下午和主人告辞的时候别情依依难舍难分,现在却走不了了,甚感闷闷不乐,心情沮丧。为我们送行的中国驻南斯拉夫大使同志,首先从沙发上站起来愉快地说:“好嘛,下雾天,留客天,人留天也留。你们就再多住上一两天嘛!走,我送你们回旅馆。”
我们没有回老贝尔格莱德,在新贝尔格莱德找了一座据说是最“高级”的“旅馆”住了下来。已经是夜里一点多钟了,主人请我们到餐厅用饭,餐厅里还响着音乐,响着歌女的歌声。在国内我的胃口还不错,但深更半夜实在享受不了西方的那种真材实料的牛油牛肉,便回到房间休息。
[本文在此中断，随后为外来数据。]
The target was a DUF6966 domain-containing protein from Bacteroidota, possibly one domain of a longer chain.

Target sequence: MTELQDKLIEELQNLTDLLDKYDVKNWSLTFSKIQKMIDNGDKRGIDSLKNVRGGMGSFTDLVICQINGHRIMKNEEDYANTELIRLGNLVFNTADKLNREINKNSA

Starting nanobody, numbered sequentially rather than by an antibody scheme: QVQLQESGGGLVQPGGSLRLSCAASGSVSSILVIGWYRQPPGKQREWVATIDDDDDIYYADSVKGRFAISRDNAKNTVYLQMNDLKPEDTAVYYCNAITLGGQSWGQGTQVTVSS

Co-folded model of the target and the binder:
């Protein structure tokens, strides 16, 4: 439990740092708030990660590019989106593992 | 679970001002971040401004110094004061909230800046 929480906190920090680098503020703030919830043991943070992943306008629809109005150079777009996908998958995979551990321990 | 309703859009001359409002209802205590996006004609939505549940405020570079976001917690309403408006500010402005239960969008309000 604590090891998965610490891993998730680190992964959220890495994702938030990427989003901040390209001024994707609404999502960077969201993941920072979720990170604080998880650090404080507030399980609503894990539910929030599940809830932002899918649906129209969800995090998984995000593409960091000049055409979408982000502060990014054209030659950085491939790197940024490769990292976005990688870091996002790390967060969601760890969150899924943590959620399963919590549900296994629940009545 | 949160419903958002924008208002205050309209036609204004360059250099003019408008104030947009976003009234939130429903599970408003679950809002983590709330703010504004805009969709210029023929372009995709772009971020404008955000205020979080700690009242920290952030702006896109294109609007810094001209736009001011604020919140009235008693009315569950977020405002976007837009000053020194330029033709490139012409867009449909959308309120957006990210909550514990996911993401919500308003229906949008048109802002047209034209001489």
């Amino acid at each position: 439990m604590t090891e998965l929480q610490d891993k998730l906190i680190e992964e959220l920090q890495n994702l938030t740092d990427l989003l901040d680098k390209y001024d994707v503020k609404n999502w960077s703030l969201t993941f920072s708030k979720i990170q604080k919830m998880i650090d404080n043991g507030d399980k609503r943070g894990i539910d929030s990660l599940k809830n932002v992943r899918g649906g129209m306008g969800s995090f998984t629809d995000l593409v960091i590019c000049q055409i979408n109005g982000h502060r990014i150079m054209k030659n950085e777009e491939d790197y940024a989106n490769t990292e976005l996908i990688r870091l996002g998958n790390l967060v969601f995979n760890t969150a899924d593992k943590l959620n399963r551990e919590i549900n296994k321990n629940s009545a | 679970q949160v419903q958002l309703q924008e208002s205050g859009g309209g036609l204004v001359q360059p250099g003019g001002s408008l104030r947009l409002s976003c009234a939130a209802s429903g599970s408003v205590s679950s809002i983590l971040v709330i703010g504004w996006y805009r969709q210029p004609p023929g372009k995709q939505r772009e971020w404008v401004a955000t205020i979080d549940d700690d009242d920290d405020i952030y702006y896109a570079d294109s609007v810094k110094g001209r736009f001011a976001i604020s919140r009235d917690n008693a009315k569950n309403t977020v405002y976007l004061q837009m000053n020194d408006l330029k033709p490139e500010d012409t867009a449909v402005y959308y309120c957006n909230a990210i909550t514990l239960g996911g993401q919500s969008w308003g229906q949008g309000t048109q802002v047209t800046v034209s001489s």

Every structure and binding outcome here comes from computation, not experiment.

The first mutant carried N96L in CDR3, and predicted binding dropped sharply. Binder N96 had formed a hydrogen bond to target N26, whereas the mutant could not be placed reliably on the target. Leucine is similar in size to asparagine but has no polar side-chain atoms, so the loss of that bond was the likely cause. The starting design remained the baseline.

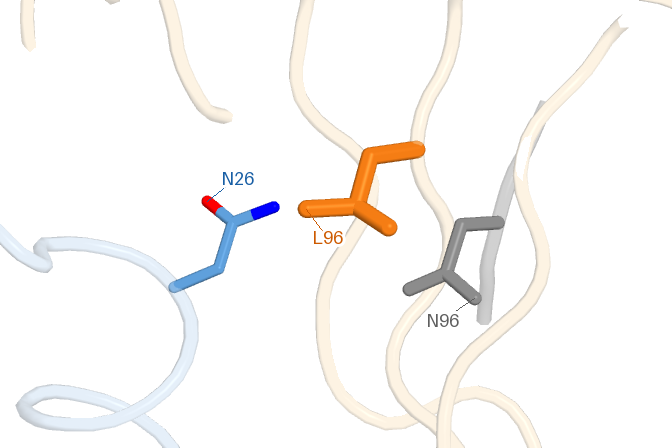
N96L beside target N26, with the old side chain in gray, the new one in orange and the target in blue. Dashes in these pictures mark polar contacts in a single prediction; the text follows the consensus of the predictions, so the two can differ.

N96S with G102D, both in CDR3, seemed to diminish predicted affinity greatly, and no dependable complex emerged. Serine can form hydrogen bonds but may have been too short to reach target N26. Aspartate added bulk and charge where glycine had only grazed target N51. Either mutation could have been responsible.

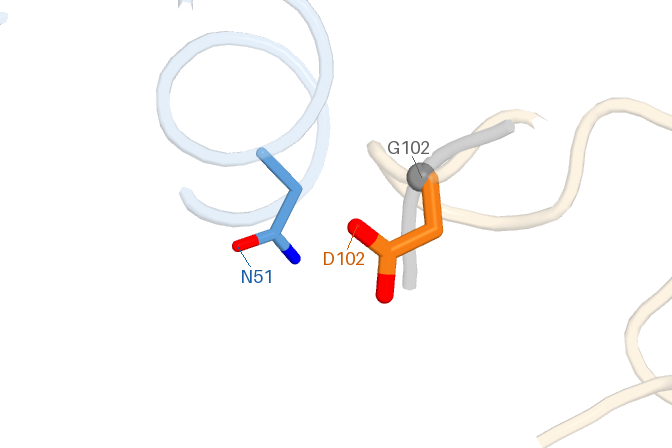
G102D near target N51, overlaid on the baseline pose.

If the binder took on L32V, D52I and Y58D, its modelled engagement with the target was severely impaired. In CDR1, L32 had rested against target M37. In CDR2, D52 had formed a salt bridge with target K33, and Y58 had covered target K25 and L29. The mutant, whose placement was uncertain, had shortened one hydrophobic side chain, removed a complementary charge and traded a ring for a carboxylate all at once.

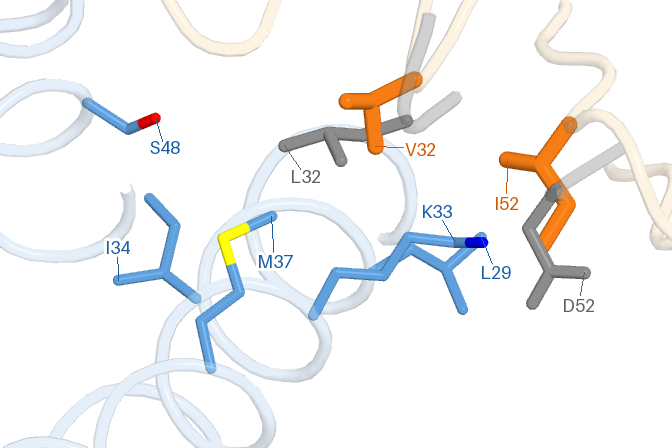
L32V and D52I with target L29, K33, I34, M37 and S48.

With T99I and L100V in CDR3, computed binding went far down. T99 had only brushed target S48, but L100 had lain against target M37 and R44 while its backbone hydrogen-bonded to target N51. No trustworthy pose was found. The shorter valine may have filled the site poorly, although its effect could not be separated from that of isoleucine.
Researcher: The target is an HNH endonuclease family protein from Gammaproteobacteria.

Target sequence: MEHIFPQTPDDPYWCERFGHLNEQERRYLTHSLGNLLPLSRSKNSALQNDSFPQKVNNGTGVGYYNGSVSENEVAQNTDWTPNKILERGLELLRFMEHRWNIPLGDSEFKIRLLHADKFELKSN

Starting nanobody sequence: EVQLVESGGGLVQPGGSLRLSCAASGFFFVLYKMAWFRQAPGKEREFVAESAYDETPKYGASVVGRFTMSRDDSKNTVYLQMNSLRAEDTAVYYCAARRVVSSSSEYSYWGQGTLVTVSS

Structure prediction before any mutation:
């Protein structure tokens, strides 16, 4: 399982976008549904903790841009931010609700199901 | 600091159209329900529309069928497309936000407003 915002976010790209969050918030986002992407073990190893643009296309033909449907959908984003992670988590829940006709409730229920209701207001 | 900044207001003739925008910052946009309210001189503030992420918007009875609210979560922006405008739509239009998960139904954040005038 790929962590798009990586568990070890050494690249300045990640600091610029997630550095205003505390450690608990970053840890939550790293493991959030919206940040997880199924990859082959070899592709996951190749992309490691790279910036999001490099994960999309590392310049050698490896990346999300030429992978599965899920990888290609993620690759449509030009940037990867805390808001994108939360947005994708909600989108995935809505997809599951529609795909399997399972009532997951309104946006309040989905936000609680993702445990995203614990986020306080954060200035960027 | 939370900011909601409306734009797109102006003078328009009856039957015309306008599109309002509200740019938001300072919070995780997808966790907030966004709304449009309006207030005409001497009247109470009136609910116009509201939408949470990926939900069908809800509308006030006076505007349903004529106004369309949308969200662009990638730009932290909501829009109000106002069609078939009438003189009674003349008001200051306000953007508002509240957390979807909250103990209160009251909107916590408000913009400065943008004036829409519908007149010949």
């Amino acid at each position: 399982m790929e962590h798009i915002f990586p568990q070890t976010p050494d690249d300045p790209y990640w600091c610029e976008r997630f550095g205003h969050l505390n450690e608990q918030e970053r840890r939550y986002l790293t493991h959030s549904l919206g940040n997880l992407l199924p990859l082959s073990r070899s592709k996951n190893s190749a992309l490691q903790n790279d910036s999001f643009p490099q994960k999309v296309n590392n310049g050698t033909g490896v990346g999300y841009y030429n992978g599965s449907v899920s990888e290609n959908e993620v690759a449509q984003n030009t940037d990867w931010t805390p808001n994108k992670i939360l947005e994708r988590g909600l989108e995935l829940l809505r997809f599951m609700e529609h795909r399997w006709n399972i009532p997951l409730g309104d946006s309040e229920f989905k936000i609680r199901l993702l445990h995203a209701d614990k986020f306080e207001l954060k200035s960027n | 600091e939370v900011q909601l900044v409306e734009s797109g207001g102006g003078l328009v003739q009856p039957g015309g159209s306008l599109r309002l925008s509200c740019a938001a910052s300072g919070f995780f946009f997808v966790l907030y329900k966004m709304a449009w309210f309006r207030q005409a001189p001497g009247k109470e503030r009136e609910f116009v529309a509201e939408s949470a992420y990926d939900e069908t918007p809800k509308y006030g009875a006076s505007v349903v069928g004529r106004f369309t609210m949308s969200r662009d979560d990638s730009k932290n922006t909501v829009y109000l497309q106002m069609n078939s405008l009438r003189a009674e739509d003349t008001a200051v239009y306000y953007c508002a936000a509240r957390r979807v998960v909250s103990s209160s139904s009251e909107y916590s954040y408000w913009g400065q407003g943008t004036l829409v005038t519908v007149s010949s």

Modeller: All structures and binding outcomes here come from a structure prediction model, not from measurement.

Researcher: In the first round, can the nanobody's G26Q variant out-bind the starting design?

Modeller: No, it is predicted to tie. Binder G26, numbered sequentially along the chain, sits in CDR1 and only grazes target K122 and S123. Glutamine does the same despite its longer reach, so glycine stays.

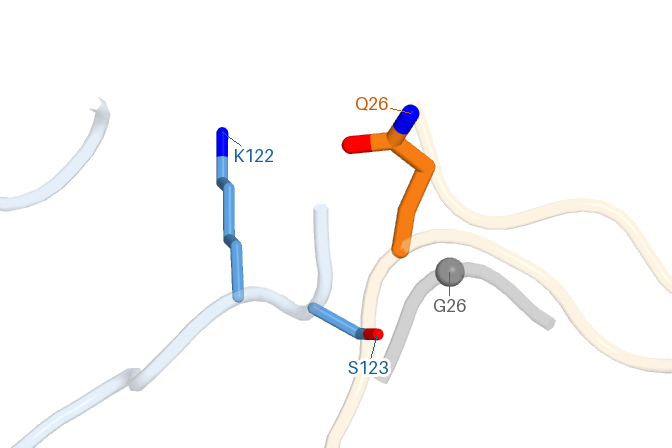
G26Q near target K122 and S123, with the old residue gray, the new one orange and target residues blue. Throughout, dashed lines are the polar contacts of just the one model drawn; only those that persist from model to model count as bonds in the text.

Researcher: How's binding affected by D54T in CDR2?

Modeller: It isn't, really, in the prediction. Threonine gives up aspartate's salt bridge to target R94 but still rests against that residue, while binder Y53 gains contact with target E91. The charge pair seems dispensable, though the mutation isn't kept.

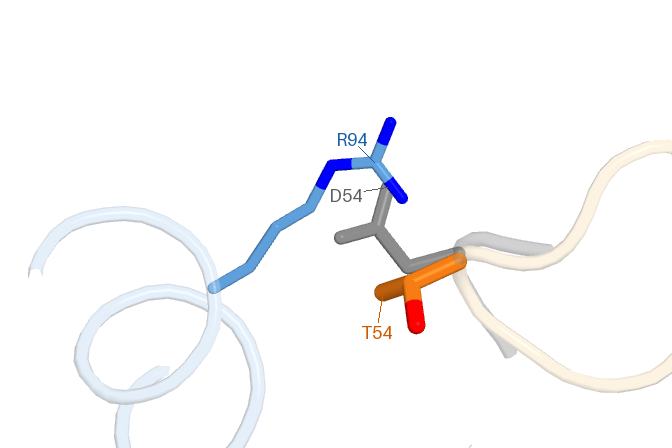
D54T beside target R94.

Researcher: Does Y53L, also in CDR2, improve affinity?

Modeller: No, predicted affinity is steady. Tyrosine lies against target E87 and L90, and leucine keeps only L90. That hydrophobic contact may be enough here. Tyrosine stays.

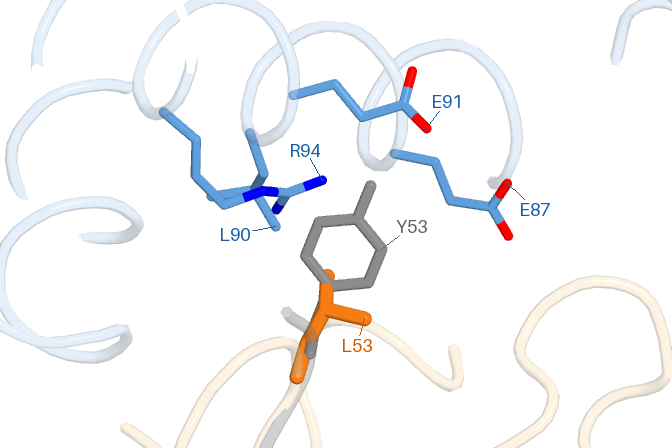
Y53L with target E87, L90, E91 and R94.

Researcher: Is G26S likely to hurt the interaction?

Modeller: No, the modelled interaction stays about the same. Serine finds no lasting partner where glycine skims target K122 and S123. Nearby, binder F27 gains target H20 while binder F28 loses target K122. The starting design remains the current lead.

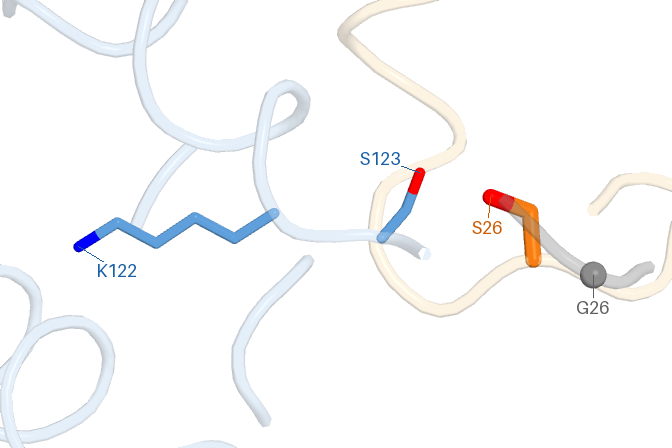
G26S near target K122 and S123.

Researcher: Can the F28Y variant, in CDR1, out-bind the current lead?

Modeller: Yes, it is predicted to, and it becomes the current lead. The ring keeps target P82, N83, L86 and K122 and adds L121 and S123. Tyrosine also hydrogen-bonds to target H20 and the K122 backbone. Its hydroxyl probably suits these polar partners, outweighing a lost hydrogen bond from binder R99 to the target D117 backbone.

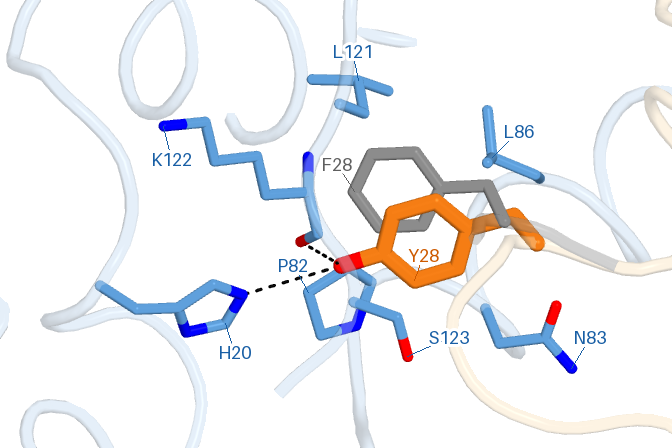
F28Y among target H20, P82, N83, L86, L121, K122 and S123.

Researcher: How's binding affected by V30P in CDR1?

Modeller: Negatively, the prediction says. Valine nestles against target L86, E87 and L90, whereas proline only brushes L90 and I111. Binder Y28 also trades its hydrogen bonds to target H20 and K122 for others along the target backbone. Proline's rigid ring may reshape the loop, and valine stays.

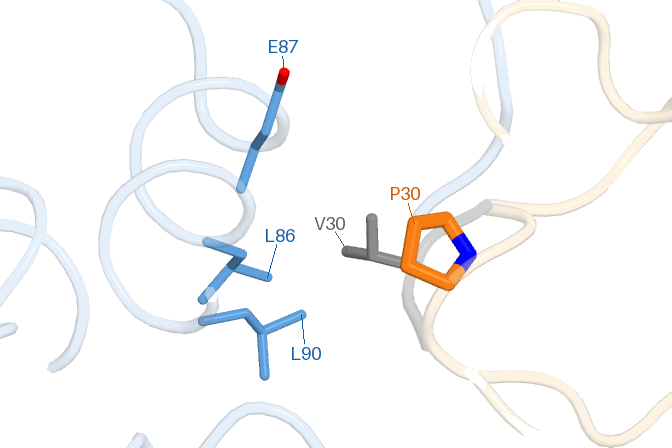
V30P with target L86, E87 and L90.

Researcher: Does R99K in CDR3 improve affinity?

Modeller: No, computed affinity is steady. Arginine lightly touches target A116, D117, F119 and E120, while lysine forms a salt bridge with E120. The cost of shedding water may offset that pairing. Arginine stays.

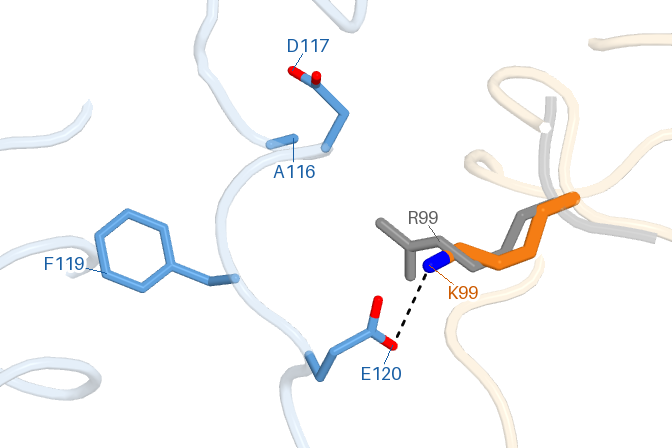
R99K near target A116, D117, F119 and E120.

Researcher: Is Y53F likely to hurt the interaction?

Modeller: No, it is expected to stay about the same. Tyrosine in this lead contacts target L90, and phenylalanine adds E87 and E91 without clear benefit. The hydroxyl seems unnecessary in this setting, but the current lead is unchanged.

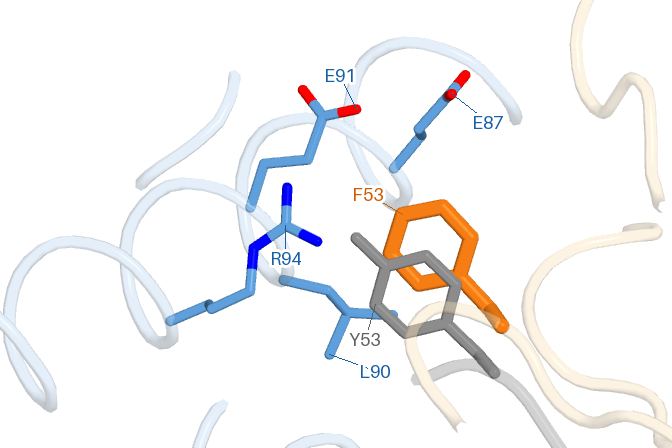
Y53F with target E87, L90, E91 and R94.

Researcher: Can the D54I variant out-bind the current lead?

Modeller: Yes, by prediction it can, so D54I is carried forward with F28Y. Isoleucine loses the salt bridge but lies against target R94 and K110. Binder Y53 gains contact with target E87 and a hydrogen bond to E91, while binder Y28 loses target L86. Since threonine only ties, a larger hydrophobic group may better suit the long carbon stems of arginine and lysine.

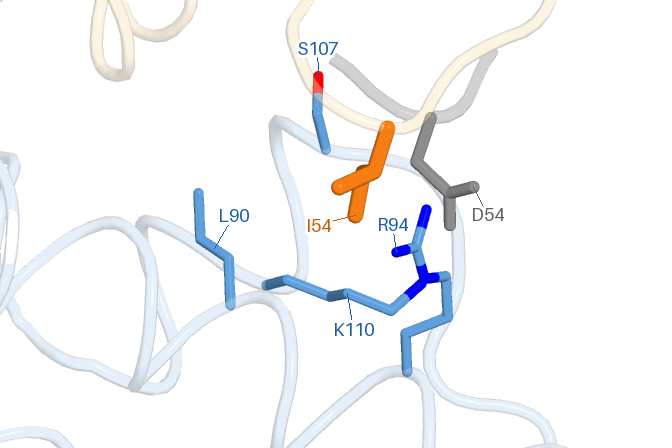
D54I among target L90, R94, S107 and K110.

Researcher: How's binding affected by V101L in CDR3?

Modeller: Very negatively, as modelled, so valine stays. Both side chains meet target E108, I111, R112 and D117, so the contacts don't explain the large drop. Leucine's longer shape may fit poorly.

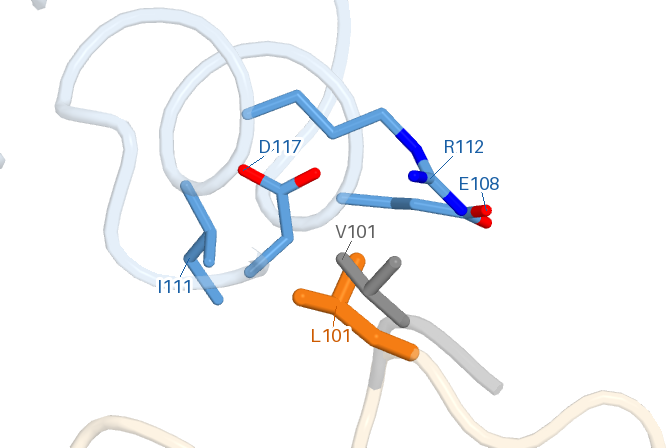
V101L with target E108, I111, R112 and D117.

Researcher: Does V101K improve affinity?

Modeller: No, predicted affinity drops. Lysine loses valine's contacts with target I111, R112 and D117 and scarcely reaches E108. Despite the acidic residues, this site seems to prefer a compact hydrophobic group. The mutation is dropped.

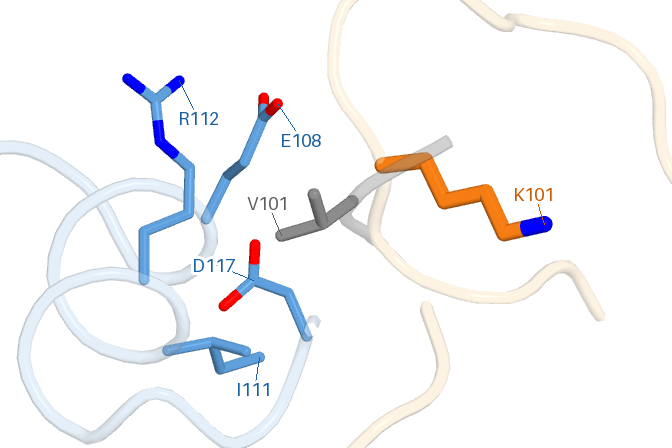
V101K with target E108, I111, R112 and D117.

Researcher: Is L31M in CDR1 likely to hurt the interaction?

先舒舒服服地烫了一个澡,这一烫不要紧,把疲乏烫没了,把睡意烫跑了。我披上衣服来到平台上。眼前浓雾如布,新贝尔格莱德的灯火像星星一样,千点万点,闪烁迷离。萨瓦河紧贴着旅馆大楼流过,在我脚下激起了一阵阵涛声。这涛声猛然唤起了我一阵思乡之情。我想起了祖国的江河。这也许是我在南斯拉夫的最后一个夜晚了,半个多月来参观访问活动安排得很紧张。我看了很多,也听了很多,还没有来得及消化和总结,回国后该怎样向同志们介绍自己的感受呢?
于是一边翻看笔记,一边整理自己的思路。
1979年10月28日
古城堡寻古
飞呀飞!飞向太阳或者飞进狂风暴雨!发出无情的轰鸣,惊醒世界!
——〔南〕塞多米尔·敏笛罗维奇
在南斯拉夫的教堂里和古代壁画上,都可以看到一些背上长出两只翅膀的人,从陆地到天空,跳跃飞腾,来去自如。他们身姿强健,神采俊逸,令人驰魂夺魄,浮想联翩。陪同我们的南斯拉夫作家介绍了许多关于古代飞人的神奇传说,但我总觉得并未真正领会长在人身上的这两只翅膀的含义。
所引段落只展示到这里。